*** Block opens ***

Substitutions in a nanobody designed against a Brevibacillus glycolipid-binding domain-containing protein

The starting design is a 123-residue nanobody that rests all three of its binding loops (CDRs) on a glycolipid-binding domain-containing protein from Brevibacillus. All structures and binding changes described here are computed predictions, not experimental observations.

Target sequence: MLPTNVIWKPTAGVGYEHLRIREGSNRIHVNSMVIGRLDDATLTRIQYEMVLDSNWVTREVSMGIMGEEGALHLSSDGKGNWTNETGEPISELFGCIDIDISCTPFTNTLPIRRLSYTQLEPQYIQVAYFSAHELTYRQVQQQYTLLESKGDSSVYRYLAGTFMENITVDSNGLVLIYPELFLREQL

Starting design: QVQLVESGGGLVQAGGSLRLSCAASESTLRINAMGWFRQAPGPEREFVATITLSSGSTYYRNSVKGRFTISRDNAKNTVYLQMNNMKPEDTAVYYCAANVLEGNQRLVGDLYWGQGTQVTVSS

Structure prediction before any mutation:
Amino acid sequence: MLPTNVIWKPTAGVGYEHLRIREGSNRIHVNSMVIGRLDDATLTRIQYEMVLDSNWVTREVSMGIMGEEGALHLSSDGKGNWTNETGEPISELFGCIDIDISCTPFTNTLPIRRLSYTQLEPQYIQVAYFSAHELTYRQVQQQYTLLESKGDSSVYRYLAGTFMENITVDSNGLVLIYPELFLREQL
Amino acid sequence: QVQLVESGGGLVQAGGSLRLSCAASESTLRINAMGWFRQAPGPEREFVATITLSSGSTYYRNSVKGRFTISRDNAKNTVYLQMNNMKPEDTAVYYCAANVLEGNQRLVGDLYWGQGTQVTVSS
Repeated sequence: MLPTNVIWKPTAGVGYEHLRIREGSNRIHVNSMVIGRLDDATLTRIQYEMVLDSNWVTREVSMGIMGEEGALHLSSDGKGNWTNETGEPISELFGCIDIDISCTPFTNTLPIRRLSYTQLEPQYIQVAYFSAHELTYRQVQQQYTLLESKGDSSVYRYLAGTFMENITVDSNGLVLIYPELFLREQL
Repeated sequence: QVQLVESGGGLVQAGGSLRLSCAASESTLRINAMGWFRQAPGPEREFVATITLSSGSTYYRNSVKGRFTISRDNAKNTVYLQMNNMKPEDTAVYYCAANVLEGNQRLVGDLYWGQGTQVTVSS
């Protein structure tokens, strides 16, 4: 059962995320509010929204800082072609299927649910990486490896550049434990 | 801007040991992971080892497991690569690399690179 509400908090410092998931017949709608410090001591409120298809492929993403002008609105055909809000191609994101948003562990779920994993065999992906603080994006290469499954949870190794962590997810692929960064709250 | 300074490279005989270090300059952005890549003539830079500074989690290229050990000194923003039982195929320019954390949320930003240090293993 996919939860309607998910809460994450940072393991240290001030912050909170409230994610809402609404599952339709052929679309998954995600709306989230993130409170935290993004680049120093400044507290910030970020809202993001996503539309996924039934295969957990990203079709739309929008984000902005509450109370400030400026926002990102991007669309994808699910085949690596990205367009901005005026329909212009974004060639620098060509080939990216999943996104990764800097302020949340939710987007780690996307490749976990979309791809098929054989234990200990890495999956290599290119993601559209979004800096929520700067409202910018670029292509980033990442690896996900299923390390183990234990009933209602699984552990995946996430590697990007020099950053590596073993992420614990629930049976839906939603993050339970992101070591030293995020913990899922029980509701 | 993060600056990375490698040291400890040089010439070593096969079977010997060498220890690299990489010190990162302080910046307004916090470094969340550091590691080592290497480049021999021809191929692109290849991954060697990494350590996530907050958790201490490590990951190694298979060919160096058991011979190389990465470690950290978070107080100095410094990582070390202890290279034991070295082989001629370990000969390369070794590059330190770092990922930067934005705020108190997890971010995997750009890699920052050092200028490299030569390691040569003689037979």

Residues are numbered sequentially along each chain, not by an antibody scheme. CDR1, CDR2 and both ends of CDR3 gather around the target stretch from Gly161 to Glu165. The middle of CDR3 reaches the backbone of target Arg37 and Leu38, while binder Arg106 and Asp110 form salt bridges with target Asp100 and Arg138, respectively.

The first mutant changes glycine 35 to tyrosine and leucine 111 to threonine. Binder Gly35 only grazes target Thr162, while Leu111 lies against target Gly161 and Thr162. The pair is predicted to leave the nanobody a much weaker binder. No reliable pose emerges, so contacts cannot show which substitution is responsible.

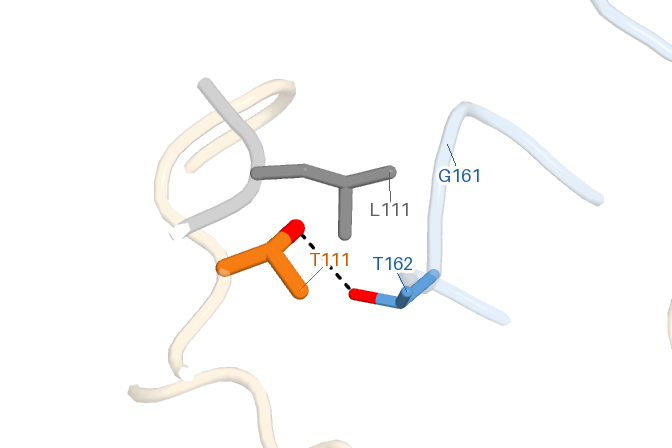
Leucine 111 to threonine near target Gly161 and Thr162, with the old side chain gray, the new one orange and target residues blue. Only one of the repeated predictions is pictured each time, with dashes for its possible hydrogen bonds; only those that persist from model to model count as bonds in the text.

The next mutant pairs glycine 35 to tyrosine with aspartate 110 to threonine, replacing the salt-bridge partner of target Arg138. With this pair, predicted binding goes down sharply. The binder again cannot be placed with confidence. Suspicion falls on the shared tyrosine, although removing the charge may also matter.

*** Block closes ***

■ Exercise aim
Look through the material above for the string "cannot" and copy each line that has it.

■ Reply to the task
The first mutant changes glycine 35 to tyrosine and leucine 111 to threonine. Binder Gly35 only grazes target Thr162, while Leu111 lies against target Gly161 and Thr162. The pair is predicted to leave the nanobody a much weaker binder. No reliable pose emerges, so contacts cannot show which substitution is responsible.
The next mutant pairs glycine 35 to tyrosine with aspartate 110 to threonine, replacing the salt-bridge partner of target Arg138. With this pair, predicted binding goes down sharply. The binder again cannot be placed with confidence. Suspicion falls on the shared tyrosine, although removing the charge may also matter.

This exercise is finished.